The Beatles was the eponymous ninth official album by The Beatles, a double album released in 1968 (see 1968 in music). It is most often referred to as The White Album, as it has no text other than the band's name on its plain white sleeve.
With this album, each of the four band members began to showcase the range and depth of his individual songwriting talents and styles that would be carried over to their eventual solo careers. For one thing, some Beatles began recording some of their songs individually, a previously unheard-of practice. For another, some songs that the individual Beatles were working on during this period eventually were released on solo albums (John Lennon's "Child of Nature"; Paul McCartney's "Junk" and "Teddy Boy"; George Harrison's "Not Guilty"). The album is also marked by experimentation with different musical genres.
The album was recorded between 30 May 1968 and 14 October 1968, largely at Abbey Road Studios, with some sessions at Trident Studios. Although productive, the sessions were sometimes fractious and exacerbated the growing tensions within the group. In the difficult seven months before the sessions, Brian Epstein died, and they had their first artistic and commercial failure in the Magical Mystery Tour television film, and a long trip to India to study Transcendental Meditation which ended in disillusionment for John Lennon. Concurrent with the sessions, they were also in the midst of launching their new multimedia business corporation Apple Corps, which would lead to increased conflict within the group as the year progressed. These sessions also marked the first appearance in the studio of Lennon's new girlfriend and artistic partner Yoko Ono, who would thereafter be a constant presence. Prior to Ono's appearance on the scene, the individual Beatles had been very insular during recording sessions.
In The Beatles Anthology, George Harrison explains one particular day where Lennon and Yoko Ono were recording Revolution 9 in Studio A, McCartney was recording Blackbird in Studio B, and Harrison was overdubbing horns for Savoy Truffle in Studio C. At one point in the sessions, George Martin, whose authority over the band in the studio had waned, spontaneously left on vacation, leaving Chris Thomas in charge of producing the sessions.
The studio tensions carried over into the Beatles' subsequent album and film project in early 1969, ultimately released as Let It Be.
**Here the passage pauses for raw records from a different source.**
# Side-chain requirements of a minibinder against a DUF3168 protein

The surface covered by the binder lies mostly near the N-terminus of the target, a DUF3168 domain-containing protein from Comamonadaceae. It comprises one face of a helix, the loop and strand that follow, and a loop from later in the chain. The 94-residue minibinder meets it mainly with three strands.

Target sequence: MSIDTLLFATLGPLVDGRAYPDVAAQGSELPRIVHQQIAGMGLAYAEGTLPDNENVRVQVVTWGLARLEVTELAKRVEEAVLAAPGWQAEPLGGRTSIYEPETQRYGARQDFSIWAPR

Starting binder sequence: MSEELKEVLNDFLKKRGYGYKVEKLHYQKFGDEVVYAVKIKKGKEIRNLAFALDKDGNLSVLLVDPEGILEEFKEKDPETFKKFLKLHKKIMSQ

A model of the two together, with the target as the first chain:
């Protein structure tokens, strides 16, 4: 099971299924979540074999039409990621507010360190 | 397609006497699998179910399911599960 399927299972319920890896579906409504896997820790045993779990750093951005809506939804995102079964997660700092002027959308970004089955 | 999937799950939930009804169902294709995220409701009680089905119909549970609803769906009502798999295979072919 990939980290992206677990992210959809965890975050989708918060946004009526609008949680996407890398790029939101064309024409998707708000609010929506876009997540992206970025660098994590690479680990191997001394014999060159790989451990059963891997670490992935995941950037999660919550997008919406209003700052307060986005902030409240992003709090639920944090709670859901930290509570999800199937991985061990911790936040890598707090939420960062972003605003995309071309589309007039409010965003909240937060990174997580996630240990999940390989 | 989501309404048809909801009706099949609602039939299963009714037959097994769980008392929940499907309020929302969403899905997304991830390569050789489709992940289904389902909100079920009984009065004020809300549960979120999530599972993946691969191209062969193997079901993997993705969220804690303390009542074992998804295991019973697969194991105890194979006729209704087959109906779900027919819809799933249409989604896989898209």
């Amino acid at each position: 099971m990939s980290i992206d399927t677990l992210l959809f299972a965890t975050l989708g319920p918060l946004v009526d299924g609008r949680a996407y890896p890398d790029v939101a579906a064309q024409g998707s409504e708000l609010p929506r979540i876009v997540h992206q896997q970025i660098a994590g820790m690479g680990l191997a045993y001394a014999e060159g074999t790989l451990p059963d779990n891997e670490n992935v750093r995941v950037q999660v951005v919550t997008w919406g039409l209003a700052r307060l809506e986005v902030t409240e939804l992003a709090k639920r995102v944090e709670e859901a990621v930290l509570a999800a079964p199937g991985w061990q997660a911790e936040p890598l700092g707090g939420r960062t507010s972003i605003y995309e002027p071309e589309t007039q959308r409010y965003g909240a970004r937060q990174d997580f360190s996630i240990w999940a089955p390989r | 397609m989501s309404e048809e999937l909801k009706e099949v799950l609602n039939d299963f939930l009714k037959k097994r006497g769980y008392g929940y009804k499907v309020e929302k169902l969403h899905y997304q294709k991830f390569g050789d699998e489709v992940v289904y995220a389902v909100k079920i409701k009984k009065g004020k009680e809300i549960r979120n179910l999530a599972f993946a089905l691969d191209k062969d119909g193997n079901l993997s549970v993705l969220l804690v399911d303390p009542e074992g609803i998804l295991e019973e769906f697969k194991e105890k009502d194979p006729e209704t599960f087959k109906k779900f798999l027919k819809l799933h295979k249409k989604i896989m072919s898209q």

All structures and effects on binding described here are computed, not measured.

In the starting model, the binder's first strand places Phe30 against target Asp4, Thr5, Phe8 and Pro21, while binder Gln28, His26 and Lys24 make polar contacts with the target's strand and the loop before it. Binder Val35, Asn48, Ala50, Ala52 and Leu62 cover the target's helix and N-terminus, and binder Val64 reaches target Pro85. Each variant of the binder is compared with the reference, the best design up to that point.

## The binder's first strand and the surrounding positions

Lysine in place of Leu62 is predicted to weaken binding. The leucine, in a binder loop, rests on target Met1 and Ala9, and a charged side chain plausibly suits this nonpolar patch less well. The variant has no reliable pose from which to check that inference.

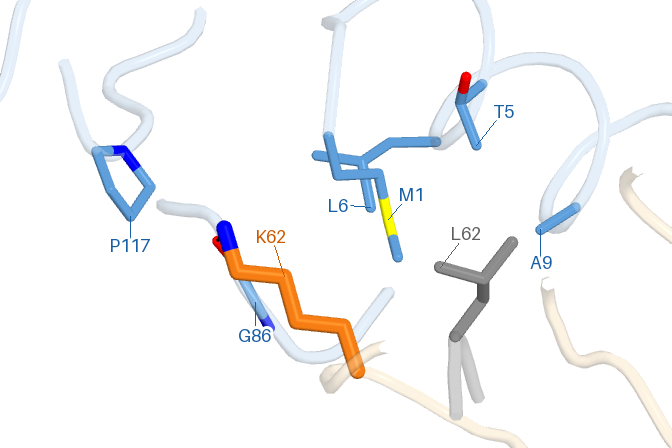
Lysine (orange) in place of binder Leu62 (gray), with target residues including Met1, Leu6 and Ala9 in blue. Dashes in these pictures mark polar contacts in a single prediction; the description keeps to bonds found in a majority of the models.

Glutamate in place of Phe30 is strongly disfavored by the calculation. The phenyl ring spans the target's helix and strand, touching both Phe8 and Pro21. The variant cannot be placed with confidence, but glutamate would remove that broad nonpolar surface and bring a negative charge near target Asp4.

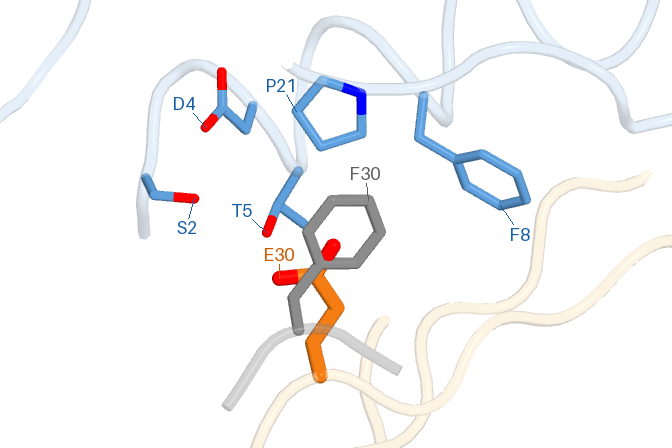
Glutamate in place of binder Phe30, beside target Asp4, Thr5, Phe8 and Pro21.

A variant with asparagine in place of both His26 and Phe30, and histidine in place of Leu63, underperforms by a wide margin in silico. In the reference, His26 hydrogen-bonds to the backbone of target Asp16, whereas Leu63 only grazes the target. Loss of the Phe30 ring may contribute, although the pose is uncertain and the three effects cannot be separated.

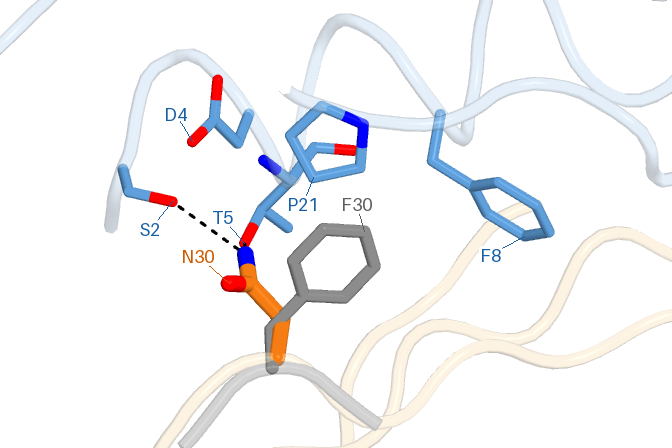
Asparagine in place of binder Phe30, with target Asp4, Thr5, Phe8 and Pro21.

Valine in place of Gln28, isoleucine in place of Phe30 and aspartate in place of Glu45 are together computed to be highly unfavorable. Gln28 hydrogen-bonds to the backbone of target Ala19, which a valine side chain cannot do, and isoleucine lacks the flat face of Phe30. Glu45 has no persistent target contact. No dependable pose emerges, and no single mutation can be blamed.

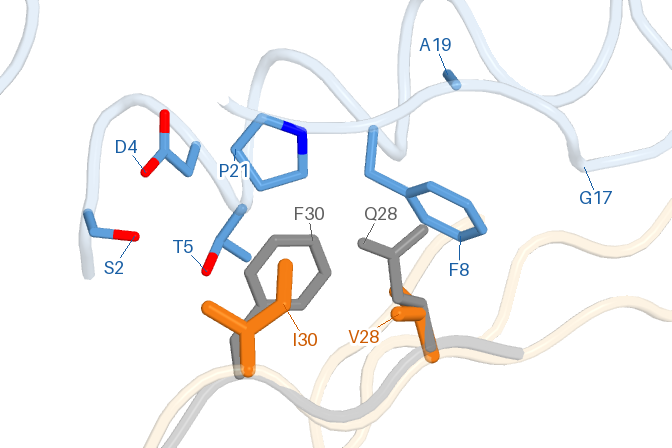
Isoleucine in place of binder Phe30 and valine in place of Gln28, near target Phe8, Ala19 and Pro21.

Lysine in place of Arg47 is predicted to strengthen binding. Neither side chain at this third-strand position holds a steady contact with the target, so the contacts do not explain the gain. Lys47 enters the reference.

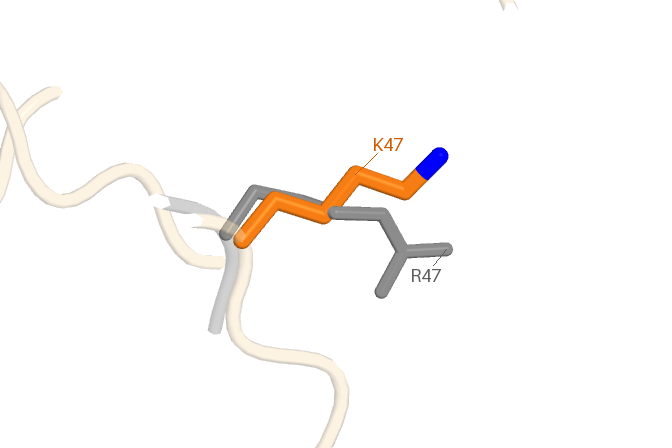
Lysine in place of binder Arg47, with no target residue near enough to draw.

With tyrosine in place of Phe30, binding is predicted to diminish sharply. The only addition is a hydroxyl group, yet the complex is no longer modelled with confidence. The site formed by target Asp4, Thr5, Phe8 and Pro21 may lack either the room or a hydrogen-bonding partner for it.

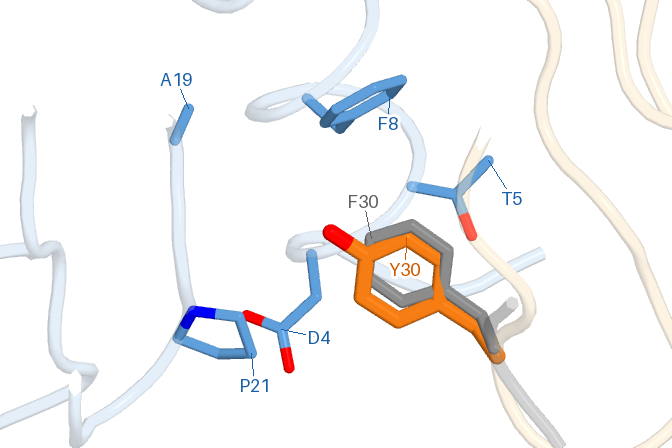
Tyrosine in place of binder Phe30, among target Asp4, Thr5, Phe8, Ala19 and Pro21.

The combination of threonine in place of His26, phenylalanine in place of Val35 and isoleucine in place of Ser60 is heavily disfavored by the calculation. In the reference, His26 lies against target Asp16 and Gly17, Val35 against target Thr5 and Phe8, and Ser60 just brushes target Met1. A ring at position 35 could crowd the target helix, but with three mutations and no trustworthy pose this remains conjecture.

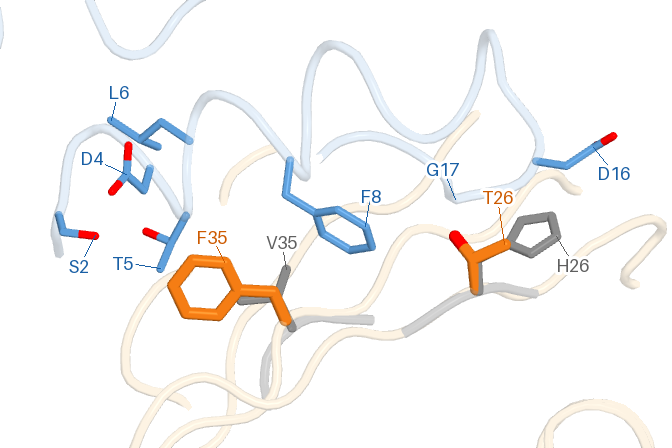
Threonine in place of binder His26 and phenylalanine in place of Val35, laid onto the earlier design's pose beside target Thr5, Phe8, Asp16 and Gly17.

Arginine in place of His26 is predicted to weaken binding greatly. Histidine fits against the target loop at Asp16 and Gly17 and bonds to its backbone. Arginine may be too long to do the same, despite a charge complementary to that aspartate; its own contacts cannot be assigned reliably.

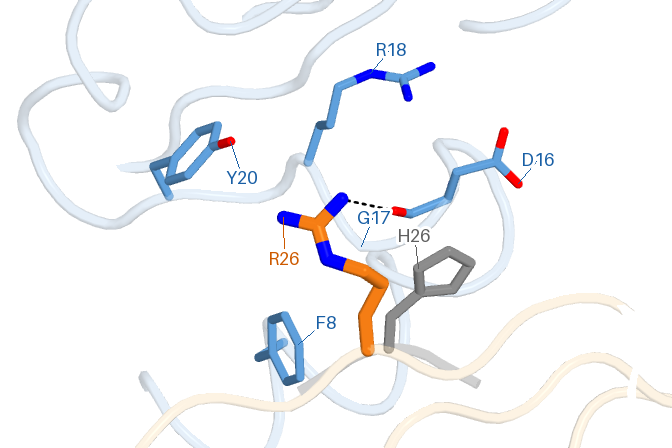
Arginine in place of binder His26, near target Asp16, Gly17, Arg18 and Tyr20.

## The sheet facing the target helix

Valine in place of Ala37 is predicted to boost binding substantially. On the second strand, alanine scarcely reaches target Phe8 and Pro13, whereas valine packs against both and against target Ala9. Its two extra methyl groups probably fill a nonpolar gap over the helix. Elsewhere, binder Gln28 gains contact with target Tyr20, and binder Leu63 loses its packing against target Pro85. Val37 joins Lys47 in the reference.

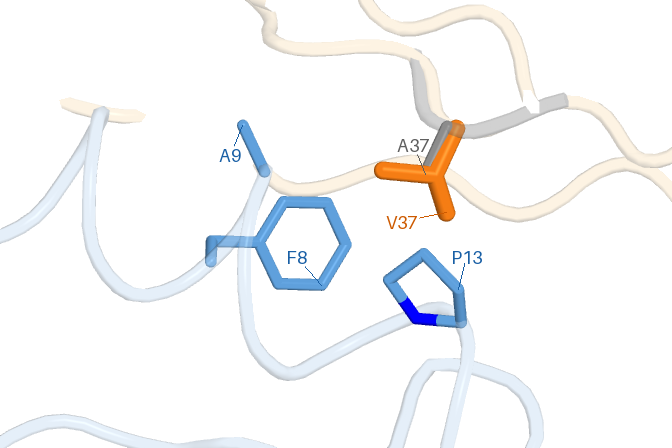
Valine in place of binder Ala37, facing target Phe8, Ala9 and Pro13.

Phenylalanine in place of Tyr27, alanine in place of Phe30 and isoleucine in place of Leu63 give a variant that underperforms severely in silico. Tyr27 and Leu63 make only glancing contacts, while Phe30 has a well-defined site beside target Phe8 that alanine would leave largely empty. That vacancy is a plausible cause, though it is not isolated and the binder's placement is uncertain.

The Beatles' recording engineer Geoff Emerick quit during these sessions out of disgust.
At one point during the recording sessions for the album, Starr suddenly walked out of the studio, feeling his role was minimized compared to that of the other members. Said Ringo: "I left because I felt two things: I felt I wasn't playing great, and I also felt the other three were really happy and I was an outsider." Ringo would rejoin the group on September 3rd. As a welcome back gesture from Mal Evans, flowers were decked out all around Ringo's drum kit before he arrived at the studio. Ironically, when he did return, there was nothing scheduled for him to do. On September 4th, Ringo and the other three Beatles are filmed by director Michael Lindsay-Hogg to promote their forthcoming single, "Hey Jude" b/w "Revolution". But Starr's actual studio performance at EMI did not occur until September 5th, adding drums and maracas for George Harrison's "While My Guitar Gently Weeps."